Лось невозмутимо пожал плечами.
— Кому не нравится, возвращайтесь в Москву.
— Ужас! — с набитым ртом произнесла Люба.
— Говорят, он в поездках всегда так себя ведет, — заметил Санек.
— Вот зверюга! — Люба подцепила с блюда последний бутерброд с семгой. — Ладно, завтра после концертов мы отыграемся. Будем гулять всю ночь, и ничего он не поделает.
Женя слушала ее вполуха, глядя на дверь. Она ждала, появится или нет Карцев. Тот не появлялся, подтверждая правоту Сидоренко. Любка закончила трапезу, напилась кофе, и они все втроем дружно направились в актовый зал.
Лось пришел минут через десять. Зачитал завтрашнее расписание, повторил приказ не есть мороженого, не пить спиртного и не тусоваться в номерах до окончания концертной программы. Затем все разошлись по своим комнатам.
Женя расстелила постель и легла. Люба тоже легла, включила над кроватью бра, достала из тумбочки журнал.
— Я почитаю немного, не возражаешь?
— Читай, — разрешила Женя и закрыла глаза.
Ее тотчас сморил сон.
Разбудил Женю звонкий Любин голос.
— Ну что, приснился тебе Санек?
— При чем тут Санек? — Женя сладко зевнула и села на кровати.
— Как же! «На новом месте приснись жених невесте!» — Люба насмешливо подмигнула.
Она была уже полностью одета и причесана, кровать застелена.
— Ты слишком долго спишь.
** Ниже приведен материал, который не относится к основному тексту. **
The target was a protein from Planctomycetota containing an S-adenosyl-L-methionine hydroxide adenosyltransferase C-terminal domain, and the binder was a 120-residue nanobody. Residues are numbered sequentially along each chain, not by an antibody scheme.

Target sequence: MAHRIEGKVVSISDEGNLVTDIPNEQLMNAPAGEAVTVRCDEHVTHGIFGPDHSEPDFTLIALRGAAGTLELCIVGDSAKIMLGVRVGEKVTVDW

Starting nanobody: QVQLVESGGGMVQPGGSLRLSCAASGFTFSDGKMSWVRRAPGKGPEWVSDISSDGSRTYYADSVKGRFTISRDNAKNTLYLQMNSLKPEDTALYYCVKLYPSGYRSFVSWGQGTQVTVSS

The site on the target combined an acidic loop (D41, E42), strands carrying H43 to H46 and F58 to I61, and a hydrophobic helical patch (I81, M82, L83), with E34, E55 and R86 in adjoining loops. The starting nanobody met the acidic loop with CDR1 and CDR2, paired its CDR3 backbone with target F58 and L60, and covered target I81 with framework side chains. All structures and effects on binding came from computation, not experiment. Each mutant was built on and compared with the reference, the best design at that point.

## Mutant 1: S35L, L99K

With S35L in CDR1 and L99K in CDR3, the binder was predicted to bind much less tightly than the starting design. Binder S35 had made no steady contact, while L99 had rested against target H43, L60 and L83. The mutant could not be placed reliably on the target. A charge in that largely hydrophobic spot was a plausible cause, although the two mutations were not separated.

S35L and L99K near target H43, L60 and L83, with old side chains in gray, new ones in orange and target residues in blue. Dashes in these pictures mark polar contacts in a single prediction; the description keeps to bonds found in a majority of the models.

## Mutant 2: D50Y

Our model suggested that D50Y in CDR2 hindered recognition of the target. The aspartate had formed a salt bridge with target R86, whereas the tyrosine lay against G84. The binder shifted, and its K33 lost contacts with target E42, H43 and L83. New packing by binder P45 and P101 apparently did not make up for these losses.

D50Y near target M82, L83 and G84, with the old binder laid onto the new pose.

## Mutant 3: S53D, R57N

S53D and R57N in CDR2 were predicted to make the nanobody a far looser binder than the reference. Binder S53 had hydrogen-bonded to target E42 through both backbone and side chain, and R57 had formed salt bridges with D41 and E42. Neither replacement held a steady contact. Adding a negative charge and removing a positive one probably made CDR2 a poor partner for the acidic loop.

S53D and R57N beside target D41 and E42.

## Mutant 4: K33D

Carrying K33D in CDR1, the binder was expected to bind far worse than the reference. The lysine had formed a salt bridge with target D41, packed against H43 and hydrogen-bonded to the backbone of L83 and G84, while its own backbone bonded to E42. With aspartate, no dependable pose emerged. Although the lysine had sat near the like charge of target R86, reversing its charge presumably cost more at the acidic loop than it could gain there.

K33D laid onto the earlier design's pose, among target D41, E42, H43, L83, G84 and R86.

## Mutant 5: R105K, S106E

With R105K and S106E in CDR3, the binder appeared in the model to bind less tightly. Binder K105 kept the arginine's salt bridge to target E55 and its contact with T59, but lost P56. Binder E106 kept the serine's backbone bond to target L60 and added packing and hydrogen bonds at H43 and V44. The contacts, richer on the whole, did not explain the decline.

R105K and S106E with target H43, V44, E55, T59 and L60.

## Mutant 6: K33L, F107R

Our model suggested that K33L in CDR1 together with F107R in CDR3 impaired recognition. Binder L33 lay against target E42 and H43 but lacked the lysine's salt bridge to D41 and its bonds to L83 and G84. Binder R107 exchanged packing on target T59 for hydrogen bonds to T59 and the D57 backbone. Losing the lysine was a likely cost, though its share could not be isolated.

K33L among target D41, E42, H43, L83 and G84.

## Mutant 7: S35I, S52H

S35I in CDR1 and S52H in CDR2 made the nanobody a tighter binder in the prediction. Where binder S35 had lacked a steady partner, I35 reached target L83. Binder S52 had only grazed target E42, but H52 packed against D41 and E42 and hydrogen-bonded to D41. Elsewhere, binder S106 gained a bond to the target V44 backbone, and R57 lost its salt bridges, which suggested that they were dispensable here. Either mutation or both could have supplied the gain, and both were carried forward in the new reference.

Явно, у тебя переутомление. Тебе нужно бежать от Столбового.
— Заткнись, — спокойно проговорила Женя и не спеша спустила ноги на коврик.
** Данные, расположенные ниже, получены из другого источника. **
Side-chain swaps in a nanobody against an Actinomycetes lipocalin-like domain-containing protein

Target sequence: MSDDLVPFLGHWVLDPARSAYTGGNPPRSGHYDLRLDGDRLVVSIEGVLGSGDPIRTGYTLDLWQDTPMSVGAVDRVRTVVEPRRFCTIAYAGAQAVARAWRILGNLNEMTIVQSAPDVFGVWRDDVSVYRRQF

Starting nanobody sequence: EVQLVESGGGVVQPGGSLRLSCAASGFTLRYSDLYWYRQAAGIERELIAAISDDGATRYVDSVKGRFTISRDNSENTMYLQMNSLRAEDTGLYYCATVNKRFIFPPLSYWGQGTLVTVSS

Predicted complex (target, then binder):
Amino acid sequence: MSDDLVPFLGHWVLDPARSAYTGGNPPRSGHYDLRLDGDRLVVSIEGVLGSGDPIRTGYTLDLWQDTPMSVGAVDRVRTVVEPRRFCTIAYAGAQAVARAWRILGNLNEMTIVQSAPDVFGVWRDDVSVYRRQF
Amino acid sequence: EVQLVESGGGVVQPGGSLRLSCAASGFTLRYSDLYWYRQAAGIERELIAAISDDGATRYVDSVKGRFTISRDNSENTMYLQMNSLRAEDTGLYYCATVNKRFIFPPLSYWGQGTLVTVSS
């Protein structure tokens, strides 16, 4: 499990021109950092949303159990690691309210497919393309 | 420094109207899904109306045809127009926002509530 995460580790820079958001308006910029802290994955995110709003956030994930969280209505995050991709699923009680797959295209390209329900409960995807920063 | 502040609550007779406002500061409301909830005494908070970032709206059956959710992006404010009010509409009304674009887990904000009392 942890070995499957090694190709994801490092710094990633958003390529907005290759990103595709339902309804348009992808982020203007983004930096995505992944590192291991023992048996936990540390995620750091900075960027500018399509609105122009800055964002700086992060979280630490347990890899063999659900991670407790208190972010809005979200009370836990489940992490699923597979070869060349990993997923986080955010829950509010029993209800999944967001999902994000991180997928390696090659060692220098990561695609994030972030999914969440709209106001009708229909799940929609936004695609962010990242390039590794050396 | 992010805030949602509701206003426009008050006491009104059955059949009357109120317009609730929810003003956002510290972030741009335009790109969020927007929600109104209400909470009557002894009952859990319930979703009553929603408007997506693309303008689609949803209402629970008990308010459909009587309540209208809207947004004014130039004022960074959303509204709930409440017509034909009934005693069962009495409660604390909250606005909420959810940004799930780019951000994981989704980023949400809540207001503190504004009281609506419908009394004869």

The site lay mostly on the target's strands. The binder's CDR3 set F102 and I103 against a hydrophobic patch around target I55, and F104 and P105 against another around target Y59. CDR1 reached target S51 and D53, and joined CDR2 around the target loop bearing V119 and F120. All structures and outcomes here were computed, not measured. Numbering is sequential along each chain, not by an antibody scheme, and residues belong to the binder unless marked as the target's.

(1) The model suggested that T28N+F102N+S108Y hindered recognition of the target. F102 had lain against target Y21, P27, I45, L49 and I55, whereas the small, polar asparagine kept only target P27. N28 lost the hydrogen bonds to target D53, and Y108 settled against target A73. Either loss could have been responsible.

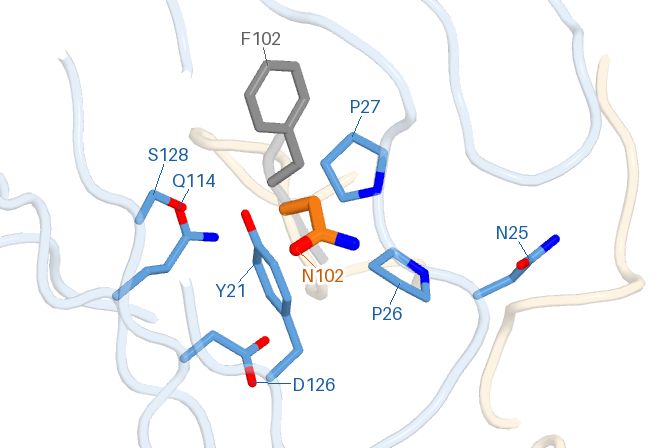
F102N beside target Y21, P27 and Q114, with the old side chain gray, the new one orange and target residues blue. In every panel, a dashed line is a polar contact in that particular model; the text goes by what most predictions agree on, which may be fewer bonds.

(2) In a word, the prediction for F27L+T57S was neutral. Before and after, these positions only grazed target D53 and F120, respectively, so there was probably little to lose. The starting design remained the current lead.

— Сегодня тридцать первое, — напомнила Люба.
— Знаю.
— В столовой уже елку наряжают. Я ходила смотреть, пока ты тут дрыхла. Огромная елка, до самого потолка. Я еще с ди-джеем познакомилась — классный парень.
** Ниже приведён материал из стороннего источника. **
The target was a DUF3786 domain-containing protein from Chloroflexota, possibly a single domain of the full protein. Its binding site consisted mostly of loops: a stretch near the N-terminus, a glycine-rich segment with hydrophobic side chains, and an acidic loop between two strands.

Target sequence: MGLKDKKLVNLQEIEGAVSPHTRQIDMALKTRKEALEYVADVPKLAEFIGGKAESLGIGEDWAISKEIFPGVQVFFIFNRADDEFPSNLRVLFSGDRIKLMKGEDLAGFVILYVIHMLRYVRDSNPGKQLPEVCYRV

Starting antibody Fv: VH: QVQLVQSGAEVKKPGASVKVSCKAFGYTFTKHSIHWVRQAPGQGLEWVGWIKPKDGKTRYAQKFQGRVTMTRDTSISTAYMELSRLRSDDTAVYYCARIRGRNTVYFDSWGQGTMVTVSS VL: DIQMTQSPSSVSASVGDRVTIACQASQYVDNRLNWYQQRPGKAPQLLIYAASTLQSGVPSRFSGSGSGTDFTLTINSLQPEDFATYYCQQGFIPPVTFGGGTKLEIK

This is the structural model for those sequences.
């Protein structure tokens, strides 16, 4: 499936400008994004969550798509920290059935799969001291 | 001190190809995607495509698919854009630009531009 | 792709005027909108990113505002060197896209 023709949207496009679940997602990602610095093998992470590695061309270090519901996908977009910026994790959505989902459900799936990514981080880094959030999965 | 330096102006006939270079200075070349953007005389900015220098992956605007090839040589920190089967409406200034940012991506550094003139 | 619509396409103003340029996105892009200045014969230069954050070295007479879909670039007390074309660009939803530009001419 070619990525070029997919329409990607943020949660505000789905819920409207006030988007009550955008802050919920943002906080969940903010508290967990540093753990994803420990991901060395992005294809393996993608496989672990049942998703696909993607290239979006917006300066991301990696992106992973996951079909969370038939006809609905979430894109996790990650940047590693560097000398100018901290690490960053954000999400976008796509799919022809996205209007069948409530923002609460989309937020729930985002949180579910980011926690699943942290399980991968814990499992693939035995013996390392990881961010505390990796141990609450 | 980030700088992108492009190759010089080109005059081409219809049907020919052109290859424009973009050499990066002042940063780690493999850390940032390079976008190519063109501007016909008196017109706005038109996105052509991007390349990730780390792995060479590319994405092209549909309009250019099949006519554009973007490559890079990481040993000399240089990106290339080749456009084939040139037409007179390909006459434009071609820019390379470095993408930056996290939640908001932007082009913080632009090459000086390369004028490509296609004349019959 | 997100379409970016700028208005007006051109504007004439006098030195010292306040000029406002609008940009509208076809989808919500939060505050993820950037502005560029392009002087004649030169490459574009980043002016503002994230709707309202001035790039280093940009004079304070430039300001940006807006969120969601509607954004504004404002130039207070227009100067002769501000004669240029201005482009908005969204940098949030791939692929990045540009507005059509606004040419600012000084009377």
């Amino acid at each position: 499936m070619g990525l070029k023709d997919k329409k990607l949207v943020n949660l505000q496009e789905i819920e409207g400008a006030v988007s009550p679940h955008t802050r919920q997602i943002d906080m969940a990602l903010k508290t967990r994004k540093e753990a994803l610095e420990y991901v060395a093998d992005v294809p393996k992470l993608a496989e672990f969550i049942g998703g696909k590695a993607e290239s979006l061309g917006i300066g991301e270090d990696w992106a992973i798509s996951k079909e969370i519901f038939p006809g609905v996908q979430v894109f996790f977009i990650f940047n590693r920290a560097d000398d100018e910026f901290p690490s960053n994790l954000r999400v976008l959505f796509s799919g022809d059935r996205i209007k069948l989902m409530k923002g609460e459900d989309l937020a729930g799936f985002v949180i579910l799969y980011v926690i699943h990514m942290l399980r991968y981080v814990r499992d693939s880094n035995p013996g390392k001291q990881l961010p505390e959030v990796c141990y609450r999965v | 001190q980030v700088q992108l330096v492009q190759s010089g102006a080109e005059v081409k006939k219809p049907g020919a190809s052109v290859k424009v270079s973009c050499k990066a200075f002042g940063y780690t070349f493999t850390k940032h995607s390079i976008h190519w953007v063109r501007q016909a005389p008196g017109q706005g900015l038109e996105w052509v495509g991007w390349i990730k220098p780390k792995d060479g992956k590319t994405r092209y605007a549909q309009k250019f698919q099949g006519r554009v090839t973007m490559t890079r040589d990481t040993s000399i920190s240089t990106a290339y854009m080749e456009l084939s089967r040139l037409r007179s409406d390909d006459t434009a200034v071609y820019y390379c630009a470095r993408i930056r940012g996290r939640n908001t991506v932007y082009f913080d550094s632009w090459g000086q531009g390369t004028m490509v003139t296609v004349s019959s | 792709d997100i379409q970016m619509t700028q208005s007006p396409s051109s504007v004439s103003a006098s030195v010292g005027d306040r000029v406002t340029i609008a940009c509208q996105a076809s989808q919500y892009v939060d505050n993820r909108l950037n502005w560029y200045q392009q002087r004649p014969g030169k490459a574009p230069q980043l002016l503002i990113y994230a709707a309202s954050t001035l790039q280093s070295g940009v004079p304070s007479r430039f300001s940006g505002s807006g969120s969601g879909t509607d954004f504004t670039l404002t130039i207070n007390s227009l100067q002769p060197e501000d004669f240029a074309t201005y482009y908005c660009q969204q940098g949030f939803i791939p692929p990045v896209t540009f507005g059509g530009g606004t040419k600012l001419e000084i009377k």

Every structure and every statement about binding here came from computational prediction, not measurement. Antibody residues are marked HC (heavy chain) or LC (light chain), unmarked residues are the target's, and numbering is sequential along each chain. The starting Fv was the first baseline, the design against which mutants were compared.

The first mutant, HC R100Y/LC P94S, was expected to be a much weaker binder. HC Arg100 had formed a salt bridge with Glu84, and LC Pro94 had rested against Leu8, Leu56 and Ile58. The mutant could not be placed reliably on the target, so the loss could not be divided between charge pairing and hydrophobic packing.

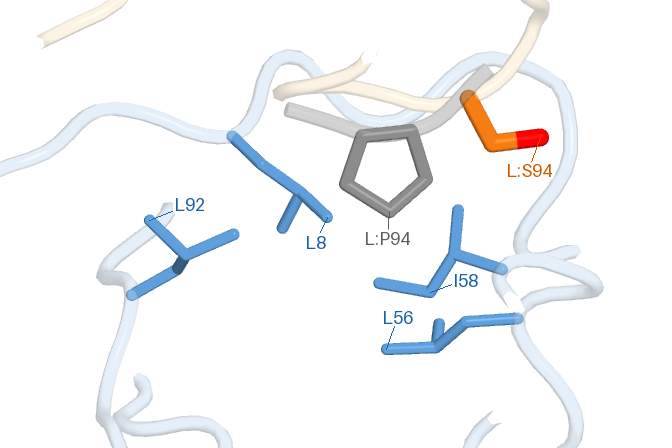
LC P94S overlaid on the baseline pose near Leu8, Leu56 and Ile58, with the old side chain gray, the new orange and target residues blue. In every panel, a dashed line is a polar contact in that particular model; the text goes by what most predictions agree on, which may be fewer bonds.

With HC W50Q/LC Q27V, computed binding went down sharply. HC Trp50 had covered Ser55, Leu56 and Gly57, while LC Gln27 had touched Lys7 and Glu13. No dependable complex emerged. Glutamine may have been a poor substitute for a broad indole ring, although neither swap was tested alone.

— Господи, как ты много успела. — Женя улыбнулась и, протянув руку, сняла со спинки стула халатик.
— Кто рано встает, тому Бог дает, — гордо процитировала Люба.
— Когда у нас завтрак?
— Через пятнадцать минут. А через час мы уже должны сидеть в автобусе. Так что — пошевеливайся, лежебока!
Позавтракав, хористы поехали в город. Открытие фестиваля происходило в зале филармонии. Назначено оно было на двенадцать дня, а с десяти шли акустические репетиции.
Лось заметно волновался. Его обычно добродушное лицо приобрело каменное выражение, он то и дело рявкал на кого-нибудь из ребят, а на сцене и вовсе осатанел.
— Что вы несете?! — орал он на сопрано. — У вас что, несмыкание связок? Опозориться хотите? «Фа» достать не можете! Нужно было спать, а не лясы точить!
— Мы спали, — обиженно оправдывались девчонки.